- **Directions**: Copy each line of the data that has "binding" in it.

- **Entries shown**:
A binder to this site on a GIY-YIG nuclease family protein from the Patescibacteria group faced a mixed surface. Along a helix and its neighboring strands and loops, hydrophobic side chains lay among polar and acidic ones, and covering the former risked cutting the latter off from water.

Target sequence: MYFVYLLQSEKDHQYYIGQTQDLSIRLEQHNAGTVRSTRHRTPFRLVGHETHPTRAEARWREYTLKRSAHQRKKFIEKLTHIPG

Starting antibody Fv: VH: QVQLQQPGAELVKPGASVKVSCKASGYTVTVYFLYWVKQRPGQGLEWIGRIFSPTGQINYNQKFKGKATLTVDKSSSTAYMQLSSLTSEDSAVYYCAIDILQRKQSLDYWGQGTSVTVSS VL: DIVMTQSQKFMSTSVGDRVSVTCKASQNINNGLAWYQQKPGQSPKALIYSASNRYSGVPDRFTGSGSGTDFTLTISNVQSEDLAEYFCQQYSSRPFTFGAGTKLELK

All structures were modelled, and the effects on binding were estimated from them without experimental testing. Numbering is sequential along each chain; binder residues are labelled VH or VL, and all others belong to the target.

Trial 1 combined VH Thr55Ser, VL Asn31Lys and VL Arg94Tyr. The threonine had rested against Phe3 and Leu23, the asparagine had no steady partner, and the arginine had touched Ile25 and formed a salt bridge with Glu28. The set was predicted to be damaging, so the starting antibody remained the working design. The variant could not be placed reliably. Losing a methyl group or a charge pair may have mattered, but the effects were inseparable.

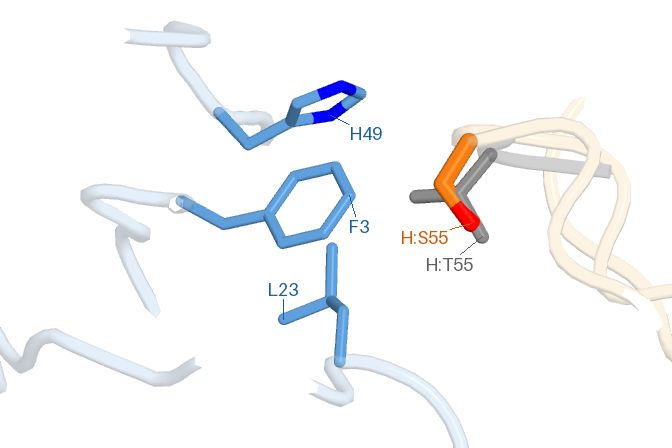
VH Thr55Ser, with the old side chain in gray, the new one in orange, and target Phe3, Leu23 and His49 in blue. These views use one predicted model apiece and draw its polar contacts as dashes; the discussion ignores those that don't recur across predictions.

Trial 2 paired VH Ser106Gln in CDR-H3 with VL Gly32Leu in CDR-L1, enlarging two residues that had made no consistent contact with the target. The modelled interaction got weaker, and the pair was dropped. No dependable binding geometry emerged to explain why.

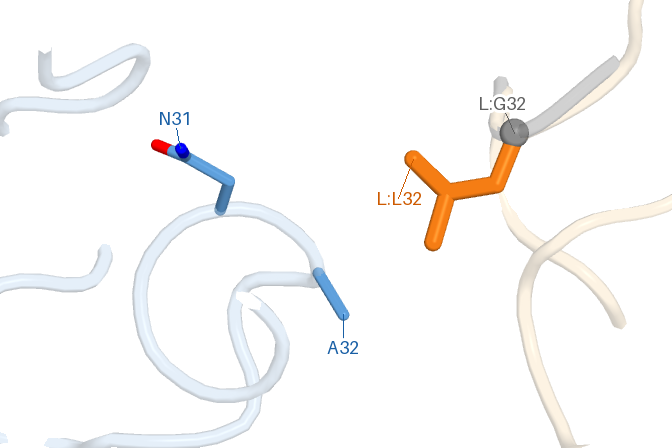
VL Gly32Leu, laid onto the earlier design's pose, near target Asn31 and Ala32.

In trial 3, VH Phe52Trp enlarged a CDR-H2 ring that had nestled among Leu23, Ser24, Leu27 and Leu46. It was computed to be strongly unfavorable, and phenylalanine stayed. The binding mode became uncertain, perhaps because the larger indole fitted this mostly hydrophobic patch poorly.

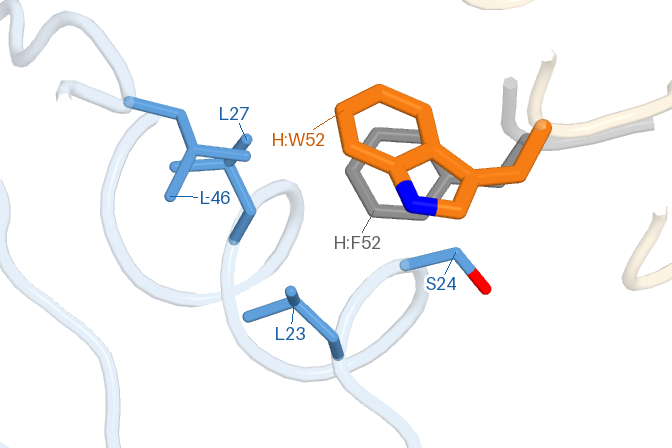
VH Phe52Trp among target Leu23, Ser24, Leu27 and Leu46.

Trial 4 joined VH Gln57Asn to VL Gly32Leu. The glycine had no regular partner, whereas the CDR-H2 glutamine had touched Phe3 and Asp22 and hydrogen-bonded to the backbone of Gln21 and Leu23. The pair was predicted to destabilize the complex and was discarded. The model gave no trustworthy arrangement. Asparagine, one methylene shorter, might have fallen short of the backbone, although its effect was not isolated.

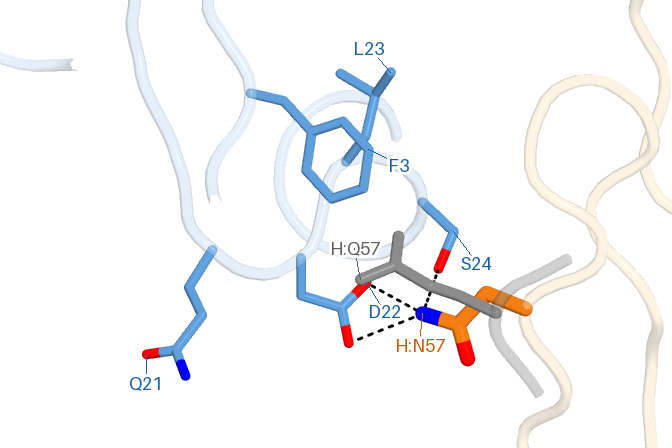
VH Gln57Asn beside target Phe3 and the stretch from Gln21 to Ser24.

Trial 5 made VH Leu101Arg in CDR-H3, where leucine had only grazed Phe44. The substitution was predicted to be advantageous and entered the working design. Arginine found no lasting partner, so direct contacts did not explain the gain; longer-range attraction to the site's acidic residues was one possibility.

- **Result below**:
All structures were modelled, and the effects on binding were estimated from them without experimental testing. Numbering is sequential along each chain; binder residues are labelled VH or VL, and all others belong to the target.
Trial 2 paired VH Ser106Gln in CDR-H3 with VL Gly32Leu in CDR-L1, enlarging two residues that had made no consistent contact with the target. The modelled interaction got weaker, and the pair was dropped. No dependable binding geometry emerged to explain why.
In trial 3, VH Phe52Trp enlarged a CDR-H2 ring that had nestled among Leu23, Ser24, Leu27 and Leu46. It was computed to be strongly unfavorable, and phenylalanine stayed. The binding mode became uncertain, perhaps because the larger indole fitted this mostly hydrophobic patch poorly.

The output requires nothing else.